(DAILY SCEPTIC) – ‘Annual All-Cause Mortality Rate in Germany and Japan (2005 to 2022) with Focus on the COVID-19 Pandemic: Hypothesis and Trend Analyses‘ is a letter in the journal Medicine and Clinical Science by Hagen Scherb and Keiji Hayashi, comparing mortality trends across these two “highly industrialised countries, which have large and ageing populations in common”. It’s the first piece I know of to look closely at pandemic-era mortality trends in Japan – a country which provides a useful control on many fronts, because it took a relatively relaxed approach to non-pharmaceutical interventions, like many other Asian jurisdictions never saw much Covid mortality, and yet since autumn 2021 has a substantially higher vaccination rate than Germany.
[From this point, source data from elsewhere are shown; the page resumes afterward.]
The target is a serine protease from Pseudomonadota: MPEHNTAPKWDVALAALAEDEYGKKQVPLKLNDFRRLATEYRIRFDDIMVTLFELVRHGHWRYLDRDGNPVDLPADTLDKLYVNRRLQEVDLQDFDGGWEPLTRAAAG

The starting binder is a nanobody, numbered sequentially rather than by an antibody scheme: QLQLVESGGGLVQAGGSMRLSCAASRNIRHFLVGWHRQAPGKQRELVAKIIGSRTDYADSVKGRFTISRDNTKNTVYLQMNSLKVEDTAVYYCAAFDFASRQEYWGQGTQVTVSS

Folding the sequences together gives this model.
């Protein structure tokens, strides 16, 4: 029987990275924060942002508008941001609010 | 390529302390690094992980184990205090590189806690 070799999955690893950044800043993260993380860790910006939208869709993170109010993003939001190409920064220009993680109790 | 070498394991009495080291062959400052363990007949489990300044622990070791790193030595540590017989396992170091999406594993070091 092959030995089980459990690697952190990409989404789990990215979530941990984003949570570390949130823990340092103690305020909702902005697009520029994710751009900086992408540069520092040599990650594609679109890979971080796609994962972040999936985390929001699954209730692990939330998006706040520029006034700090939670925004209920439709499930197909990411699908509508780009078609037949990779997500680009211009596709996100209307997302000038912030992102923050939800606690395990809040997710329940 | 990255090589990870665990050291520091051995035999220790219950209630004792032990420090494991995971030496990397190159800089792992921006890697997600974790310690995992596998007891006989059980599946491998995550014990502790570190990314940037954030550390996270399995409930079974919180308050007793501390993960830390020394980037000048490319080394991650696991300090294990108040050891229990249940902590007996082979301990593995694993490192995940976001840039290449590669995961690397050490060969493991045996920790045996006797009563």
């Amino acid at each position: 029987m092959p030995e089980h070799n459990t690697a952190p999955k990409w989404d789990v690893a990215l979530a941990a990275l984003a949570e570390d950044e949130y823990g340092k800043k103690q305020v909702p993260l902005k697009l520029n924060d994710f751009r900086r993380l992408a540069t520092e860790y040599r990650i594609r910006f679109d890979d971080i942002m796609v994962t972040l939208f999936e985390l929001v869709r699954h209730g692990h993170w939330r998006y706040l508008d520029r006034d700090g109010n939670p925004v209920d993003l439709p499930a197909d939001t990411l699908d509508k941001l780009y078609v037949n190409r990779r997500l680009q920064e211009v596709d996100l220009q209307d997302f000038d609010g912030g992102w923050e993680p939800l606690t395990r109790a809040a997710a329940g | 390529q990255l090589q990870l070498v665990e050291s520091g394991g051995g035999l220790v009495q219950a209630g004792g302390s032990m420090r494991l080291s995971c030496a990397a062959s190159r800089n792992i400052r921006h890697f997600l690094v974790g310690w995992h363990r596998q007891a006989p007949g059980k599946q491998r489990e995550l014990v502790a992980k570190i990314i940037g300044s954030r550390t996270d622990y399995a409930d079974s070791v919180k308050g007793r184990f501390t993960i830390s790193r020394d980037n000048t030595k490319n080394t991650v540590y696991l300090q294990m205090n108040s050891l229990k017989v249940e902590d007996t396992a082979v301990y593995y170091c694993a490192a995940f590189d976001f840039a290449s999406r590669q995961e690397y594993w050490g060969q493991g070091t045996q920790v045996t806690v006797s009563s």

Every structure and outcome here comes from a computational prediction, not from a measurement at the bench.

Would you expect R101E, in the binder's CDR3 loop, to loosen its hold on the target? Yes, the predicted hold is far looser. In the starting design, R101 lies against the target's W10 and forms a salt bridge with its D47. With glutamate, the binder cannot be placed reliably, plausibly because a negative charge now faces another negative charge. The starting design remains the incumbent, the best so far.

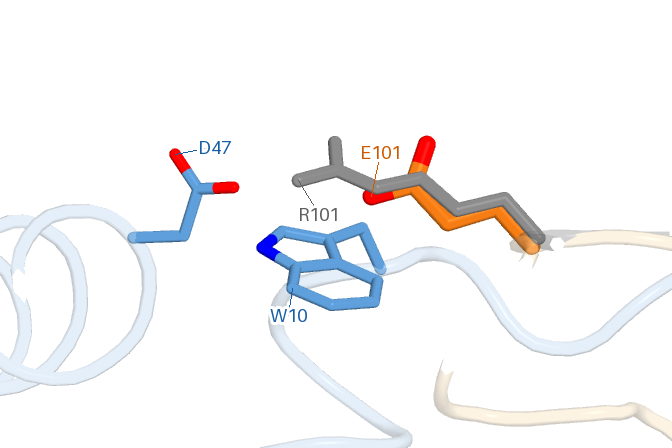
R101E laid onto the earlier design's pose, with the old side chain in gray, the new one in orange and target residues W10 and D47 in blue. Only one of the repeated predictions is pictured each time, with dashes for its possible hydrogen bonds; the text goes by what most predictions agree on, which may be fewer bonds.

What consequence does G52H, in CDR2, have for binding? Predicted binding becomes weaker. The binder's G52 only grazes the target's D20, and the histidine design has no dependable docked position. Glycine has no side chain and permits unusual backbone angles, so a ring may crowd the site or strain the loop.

This will shock you, but the results don’t look great for the vaccines. First, the less interesting part of their analysis, namely death trends in Germany.
The first year of the pandemic coincided with slightly elevated mortality firmly within the bounds of prior trends, while the years of mass vaccination, 2021 and 2022, saw an anomalous 48,617 and 66,528 excess deaths respectively. This is roughly equal to the official Covid death tally for these years, but the analysis of Kuhbandner and Reitzner (recently published in Cureus) indicates that the virus cannot explain nearly all of them. Both the timing and the age-stratified data strongly suggest that a substantial number must be related to vaccination.